Directions for this task:
Check each line of the data for the string "than". Report how many have it, and give nothing else.

Data records:

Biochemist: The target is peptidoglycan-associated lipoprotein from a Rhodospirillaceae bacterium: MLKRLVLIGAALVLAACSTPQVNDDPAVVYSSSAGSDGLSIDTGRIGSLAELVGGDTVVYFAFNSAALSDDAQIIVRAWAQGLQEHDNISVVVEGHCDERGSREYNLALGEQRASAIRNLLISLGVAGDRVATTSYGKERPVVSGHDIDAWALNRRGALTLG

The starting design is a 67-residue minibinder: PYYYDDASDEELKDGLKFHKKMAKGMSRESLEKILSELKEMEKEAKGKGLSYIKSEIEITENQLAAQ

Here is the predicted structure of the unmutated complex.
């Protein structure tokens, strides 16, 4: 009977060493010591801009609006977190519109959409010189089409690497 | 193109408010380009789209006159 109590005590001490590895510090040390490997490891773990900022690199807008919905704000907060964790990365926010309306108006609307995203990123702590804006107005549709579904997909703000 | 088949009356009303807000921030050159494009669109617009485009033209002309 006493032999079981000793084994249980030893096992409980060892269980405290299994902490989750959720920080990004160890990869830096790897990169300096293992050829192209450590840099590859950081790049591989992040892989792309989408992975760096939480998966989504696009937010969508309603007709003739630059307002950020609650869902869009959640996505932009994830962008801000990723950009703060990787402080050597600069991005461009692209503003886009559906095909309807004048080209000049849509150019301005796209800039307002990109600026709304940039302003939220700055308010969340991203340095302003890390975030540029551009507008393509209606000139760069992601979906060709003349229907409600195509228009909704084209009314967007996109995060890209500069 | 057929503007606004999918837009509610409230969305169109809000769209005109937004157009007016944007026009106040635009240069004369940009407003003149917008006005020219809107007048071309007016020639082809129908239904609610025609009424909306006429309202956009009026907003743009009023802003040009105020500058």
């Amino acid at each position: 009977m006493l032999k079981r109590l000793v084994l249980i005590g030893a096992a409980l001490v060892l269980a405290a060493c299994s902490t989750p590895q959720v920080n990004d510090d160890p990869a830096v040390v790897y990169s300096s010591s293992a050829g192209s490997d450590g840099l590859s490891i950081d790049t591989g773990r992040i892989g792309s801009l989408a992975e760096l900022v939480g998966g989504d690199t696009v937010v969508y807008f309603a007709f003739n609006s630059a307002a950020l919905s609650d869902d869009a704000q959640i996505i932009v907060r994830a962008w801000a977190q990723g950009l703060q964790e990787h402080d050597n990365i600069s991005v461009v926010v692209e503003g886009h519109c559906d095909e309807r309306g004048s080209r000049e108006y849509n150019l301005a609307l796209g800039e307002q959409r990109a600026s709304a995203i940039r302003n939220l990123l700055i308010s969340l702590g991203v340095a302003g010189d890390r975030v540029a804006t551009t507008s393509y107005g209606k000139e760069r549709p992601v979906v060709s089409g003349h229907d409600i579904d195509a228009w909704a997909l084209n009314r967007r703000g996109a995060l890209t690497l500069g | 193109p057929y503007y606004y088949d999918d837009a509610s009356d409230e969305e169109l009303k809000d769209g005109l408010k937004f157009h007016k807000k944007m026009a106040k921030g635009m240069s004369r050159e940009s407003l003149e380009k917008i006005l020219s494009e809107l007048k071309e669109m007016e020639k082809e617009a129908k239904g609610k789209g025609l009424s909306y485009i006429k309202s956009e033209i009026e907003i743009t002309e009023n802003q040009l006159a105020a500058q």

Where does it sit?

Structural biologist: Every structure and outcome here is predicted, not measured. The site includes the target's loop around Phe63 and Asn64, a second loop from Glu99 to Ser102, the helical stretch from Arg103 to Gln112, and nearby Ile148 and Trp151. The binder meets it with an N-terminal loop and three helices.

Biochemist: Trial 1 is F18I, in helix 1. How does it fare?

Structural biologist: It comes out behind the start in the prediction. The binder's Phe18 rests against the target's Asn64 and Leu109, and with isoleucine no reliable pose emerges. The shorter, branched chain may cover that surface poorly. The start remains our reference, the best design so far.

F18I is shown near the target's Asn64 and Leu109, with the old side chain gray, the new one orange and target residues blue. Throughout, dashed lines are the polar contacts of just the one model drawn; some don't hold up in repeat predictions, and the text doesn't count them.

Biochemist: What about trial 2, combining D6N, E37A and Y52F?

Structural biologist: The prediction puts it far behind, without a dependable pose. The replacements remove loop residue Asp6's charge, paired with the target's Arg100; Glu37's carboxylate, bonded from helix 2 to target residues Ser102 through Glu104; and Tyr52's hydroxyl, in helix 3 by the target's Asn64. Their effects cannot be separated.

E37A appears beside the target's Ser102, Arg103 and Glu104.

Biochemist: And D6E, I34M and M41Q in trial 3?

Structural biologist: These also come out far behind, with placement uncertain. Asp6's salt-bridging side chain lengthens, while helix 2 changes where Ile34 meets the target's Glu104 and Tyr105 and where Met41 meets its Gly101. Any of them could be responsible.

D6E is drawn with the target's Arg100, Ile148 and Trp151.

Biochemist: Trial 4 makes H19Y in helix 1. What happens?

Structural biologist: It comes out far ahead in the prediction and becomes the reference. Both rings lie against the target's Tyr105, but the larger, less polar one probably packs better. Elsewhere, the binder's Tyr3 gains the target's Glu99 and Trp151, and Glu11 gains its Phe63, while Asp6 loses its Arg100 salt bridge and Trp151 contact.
==
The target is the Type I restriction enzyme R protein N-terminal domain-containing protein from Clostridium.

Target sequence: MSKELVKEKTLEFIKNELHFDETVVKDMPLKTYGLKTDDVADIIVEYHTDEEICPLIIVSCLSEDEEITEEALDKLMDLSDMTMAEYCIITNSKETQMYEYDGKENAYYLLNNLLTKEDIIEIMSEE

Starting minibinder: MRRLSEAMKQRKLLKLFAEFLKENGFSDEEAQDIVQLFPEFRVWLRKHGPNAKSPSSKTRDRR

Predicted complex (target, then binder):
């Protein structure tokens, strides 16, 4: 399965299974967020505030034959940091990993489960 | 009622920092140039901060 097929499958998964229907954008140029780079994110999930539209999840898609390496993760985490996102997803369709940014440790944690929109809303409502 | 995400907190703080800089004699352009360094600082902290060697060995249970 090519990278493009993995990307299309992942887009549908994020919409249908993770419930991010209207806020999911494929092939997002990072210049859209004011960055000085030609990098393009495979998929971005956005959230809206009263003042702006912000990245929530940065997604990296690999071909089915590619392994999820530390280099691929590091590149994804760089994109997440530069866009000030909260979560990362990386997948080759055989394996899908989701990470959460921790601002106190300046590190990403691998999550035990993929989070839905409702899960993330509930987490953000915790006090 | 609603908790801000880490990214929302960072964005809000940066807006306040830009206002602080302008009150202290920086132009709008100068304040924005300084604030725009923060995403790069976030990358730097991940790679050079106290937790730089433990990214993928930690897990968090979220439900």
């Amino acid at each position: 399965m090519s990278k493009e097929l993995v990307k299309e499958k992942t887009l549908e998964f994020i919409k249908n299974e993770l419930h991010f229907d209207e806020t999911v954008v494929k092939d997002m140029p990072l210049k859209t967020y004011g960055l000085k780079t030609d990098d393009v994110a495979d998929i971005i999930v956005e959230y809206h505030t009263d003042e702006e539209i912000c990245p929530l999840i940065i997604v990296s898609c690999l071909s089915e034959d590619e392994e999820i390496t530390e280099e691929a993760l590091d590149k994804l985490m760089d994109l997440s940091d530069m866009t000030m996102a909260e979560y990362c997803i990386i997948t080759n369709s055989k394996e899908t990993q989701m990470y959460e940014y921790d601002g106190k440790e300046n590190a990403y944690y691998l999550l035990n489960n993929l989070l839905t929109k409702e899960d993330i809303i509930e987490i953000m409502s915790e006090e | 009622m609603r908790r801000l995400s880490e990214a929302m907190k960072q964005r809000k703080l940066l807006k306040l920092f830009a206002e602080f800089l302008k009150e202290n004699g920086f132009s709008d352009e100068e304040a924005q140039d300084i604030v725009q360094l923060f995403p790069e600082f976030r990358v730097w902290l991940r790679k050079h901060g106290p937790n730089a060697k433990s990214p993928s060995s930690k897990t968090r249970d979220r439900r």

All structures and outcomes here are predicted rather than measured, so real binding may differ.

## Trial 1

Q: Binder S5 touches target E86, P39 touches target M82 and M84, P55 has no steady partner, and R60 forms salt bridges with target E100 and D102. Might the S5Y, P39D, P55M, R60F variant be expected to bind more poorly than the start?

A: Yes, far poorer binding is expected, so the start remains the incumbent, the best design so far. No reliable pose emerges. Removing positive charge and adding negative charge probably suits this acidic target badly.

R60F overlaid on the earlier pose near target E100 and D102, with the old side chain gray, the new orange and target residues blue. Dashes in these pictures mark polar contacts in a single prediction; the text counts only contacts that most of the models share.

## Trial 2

Exercise output:
2